DOJ Funds Special Attorneys To Prosecute Crimes Against Native American Women

By Jimmy Jenkins
Published: Thursday, October 25, 2018 - 7:29pm
Updated: Friday, October 26, 2018 - 8:43am

The Office on Violence against Women at the Department of Justice will provide funding for a special prosecutor to focus on crimes against women in the Salt River Pima Indian Community. Deputy Attorney General Rod Rosenstein announced the new funding Thursday.

The OVW was created in 1995 by the Violence Against Women Act.
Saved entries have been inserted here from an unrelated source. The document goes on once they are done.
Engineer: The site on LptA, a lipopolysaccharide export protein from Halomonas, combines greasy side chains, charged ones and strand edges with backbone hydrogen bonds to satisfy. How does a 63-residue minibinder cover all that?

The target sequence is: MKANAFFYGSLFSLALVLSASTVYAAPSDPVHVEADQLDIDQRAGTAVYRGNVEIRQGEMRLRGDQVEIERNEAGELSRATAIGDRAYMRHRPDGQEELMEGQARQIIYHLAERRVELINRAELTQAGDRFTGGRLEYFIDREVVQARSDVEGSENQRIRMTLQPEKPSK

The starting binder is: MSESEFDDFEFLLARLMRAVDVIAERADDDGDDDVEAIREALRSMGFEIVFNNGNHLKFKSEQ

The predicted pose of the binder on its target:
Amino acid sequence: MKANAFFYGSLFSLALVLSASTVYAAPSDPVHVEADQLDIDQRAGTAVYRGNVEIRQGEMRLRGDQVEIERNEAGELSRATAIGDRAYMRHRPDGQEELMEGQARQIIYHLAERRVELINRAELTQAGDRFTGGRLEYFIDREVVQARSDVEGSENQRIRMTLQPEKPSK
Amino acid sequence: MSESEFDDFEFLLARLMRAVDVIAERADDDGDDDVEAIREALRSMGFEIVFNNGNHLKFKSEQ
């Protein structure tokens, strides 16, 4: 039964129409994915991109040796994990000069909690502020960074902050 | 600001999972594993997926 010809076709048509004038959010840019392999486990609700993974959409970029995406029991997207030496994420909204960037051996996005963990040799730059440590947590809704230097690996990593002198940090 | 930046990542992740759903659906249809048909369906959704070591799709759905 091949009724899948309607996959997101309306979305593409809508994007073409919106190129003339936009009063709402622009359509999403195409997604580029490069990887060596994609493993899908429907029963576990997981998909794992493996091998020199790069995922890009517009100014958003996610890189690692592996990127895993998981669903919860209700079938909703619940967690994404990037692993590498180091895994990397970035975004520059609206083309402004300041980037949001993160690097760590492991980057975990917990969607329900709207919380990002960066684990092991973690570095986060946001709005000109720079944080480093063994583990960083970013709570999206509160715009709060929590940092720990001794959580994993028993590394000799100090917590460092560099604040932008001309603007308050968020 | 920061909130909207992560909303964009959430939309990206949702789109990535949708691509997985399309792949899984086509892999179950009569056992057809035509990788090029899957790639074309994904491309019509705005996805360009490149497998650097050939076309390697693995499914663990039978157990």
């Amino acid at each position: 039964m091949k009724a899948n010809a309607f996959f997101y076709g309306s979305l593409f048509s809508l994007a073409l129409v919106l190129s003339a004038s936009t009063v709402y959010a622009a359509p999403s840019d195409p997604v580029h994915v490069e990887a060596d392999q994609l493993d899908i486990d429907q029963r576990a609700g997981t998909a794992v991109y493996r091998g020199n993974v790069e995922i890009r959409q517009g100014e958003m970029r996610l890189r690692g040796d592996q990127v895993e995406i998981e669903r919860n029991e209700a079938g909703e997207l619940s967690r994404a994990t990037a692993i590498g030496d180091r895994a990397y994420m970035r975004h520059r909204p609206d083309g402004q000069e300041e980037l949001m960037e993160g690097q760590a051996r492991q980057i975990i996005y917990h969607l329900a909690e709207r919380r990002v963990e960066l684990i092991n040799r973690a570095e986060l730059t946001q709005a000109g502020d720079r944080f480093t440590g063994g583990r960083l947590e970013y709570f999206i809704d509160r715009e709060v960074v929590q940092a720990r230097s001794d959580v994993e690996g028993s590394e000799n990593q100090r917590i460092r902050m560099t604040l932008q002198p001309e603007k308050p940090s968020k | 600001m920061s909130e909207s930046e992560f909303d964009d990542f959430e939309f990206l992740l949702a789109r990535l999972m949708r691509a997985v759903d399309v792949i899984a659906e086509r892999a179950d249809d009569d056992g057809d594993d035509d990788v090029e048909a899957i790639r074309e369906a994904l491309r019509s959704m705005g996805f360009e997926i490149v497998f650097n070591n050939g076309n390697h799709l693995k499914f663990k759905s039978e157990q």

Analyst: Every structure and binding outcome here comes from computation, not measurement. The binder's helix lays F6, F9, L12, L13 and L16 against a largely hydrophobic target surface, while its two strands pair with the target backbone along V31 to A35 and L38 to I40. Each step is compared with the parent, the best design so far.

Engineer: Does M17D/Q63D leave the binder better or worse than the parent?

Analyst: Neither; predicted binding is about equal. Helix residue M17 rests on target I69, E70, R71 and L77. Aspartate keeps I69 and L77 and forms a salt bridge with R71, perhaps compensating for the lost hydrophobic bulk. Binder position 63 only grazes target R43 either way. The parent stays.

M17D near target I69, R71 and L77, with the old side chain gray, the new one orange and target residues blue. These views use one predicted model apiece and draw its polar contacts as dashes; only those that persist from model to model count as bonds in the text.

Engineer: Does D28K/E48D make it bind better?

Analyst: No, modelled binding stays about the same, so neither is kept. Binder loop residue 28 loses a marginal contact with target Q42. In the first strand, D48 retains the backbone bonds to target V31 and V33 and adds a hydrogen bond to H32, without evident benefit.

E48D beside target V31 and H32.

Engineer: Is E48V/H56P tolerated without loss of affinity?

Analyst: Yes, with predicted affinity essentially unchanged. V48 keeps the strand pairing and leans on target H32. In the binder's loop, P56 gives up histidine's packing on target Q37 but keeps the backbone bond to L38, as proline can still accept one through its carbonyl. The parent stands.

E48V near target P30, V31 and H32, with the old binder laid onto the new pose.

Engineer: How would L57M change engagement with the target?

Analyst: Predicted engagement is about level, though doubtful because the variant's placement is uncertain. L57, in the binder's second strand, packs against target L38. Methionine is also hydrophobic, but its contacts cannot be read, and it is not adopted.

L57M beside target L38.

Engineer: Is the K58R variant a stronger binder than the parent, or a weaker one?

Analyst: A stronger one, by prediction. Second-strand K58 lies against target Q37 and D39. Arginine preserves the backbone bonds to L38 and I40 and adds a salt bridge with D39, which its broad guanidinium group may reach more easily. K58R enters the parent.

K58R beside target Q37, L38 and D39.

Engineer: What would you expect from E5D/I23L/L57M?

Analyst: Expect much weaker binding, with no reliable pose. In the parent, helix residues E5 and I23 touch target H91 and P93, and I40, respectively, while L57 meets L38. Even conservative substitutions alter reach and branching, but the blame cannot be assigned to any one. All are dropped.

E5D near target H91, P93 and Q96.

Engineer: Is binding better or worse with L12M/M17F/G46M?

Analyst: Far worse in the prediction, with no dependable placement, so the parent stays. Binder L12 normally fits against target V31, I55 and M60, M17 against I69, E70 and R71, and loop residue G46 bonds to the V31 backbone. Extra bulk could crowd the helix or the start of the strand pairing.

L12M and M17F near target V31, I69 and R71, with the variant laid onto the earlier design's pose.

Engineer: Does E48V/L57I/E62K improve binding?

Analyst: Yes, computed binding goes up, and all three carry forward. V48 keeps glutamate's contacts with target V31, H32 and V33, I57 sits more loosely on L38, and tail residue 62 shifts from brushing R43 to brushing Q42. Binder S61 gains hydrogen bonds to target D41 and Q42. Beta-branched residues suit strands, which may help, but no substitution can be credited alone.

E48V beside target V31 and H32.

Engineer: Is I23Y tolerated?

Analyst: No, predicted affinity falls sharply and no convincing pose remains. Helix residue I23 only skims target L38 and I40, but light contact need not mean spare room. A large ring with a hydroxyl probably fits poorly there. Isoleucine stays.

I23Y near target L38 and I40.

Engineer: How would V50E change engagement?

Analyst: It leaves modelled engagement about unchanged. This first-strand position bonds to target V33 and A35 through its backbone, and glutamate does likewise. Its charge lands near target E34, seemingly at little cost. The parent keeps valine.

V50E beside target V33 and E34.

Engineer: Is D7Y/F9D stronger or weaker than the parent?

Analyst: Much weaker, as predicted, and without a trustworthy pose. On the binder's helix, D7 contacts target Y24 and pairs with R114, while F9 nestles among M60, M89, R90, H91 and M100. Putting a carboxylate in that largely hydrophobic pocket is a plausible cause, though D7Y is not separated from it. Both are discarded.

Katie Sullivan, acting director, says her office supports “programs that develop coordinated community responses to combat domestic violence, stalking, dating violence, and sexual assault.”

Sullivan says her office will provide $437,500 for a Tribal Special Assistant U.S. Attorney or “SAUSA.”

“It will be an attorney that agrees to come and work both in the tribal court and in the U.S. Attorney’s Office,” Sullivan said.

Sullivan says the SAUSA will only prosecute crimes on the reservation relating to the focus of the Violence Against Women Act.

According to a 2016 report from the National Institute of Justice, more than 55 percent of American Indian and Alaska Native women experienced “physical violence by an intimate partner." 

The Salt River Pima Indian Community was one of four locations selected for the funding.

“We reach out to U.S. Attorneys and their tribal liaisons to find out where they think there is a need, as well as a tribe who’s willing work with a tribal SAUSA,” Sullivan said, calling the new position a go-between for the tribal and federal courts.

Sullivan said success of a pilot project for Tribal SAUSAs that began in 2012 resulted in the programming receiving additional support.

The new positions are funded for three years. Sullivan says she will work to increase the number of Tribal SAUSAs annually.